The task: Pull each line containing "minibinder" from the data.

= = = =

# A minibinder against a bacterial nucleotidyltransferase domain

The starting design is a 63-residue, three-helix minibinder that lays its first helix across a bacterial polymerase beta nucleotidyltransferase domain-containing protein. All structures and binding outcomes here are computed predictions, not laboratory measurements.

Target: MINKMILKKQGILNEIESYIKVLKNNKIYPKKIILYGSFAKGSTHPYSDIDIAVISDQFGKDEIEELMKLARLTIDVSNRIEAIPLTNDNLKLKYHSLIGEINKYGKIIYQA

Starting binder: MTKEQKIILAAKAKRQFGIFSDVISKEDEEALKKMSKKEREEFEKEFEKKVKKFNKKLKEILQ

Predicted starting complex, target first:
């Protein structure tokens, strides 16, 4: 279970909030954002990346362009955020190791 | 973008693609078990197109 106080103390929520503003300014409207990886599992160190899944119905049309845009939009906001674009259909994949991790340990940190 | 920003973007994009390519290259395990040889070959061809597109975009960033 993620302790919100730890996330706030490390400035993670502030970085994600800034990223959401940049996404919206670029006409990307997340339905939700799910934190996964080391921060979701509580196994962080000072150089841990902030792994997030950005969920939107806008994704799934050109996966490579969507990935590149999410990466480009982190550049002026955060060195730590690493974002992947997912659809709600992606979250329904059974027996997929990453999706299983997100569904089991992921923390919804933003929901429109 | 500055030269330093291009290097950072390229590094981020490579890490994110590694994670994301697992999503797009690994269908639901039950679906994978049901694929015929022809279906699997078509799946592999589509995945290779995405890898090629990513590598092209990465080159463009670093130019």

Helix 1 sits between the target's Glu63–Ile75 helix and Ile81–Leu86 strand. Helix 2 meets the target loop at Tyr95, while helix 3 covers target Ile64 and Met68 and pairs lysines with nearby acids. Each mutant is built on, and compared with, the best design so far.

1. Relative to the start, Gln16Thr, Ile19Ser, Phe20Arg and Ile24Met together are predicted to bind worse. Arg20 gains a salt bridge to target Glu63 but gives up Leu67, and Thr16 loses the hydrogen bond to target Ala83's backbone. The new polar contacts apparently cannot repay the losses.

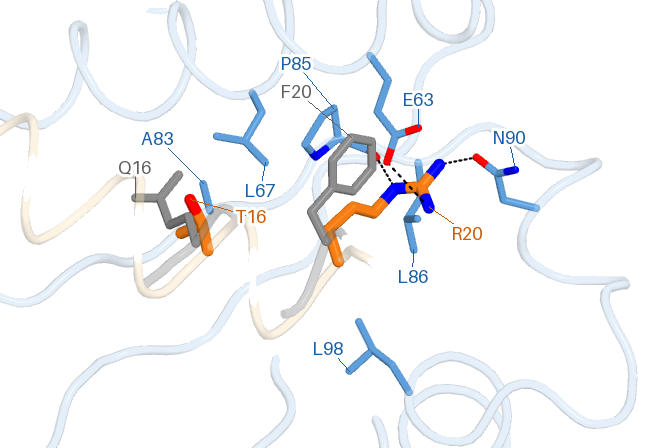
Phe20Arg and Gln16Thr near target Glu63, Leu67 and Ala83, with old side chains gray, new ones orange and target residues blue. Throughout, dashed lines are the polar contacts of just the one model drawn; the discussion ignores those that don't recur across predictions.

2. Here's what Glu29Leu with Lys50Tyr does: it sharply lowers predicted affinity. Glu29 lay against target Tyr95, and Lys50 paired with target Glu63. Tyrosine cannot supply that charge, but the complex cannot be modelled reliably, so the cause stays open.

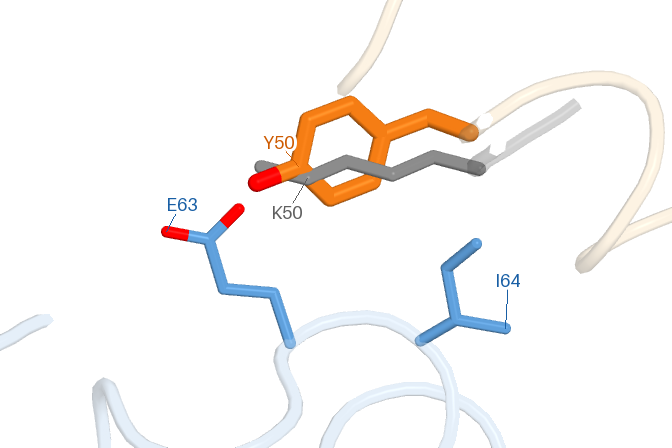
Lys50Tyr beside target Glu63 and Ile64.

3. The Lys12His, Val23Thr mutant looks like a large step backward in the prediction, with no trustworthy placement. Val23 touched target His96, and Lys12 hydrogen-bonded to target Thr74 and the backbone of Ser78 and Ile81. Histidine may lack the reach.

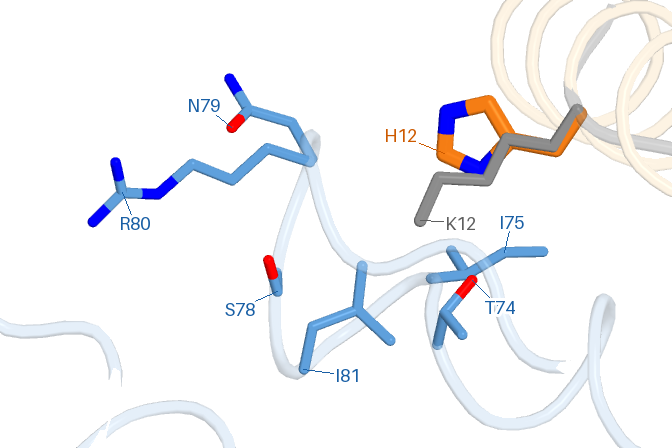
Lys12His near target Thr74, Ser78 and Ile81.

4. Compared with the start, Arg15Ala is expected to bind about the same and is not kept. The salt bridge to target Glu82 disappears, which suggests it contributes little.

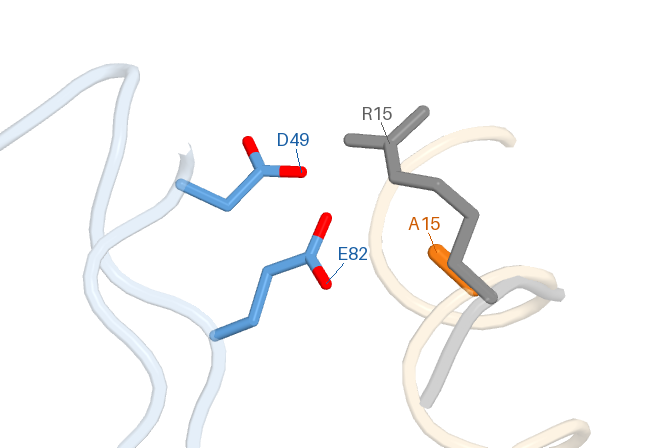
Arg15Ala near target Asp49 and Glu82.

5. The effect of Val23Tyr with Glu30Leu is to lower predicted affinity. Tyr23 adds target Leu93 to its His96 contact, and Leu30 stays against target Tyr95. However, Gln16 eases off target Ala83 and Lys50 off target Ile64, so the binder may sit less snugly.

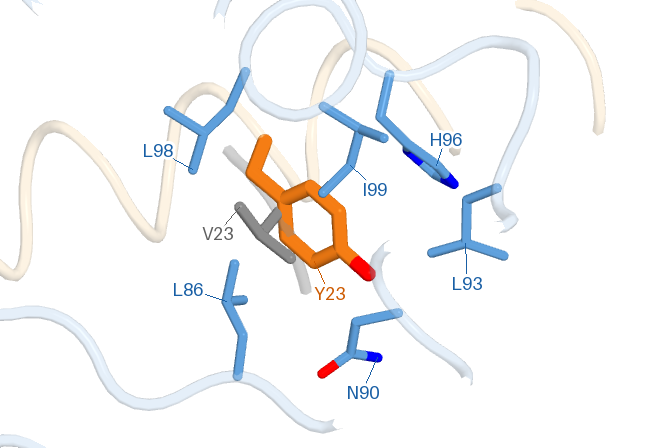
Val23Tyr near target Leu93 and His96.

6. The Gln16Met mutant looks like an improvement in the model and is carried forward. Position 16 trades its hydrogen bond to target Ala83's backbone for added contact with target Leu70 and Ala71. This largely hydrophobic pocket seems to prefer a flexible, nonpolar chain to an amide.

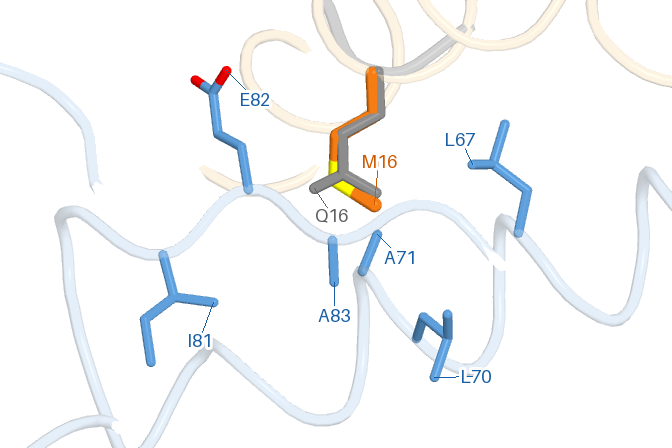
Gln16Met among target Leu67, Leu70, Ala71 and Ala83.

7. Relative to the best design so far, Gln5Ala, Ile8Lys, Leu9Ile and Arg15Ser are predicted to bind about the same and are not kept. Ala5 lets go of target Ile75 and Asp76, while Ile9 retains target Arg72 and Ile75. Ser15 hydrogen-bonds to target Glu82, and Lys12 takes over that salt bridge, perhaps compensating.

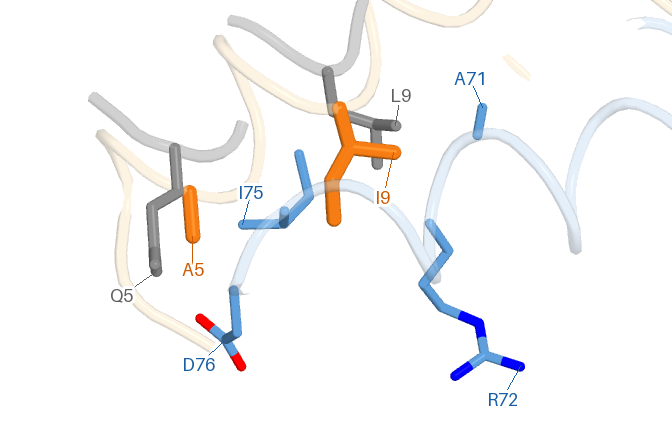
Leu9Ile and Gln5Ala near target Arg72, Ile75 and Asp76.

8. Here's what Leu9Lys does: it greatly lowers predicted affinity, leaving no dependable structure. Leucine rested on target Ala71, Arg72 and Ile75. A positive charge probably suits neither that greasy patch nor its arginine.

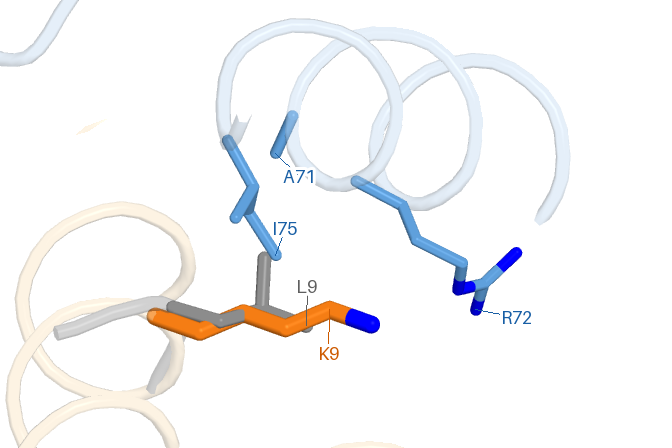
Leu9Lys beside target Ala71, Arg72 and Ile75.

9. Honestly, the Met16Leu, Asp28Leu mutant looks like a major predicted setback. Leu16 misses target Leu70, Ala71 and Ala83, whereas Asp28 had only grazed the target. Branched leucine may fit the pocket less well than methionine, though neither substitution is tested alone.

= = = =

Exercise result:
# A minibinder against a bacterial nucleotidyltransferase domain
The starting design is a 63-residue, three-helix minibinder that lays its first helix across a bacterial polymerase beta nucleotidyltransferase domain-containing protein. All structures and binding outcomes here are computed predictions, not laboratory measurements.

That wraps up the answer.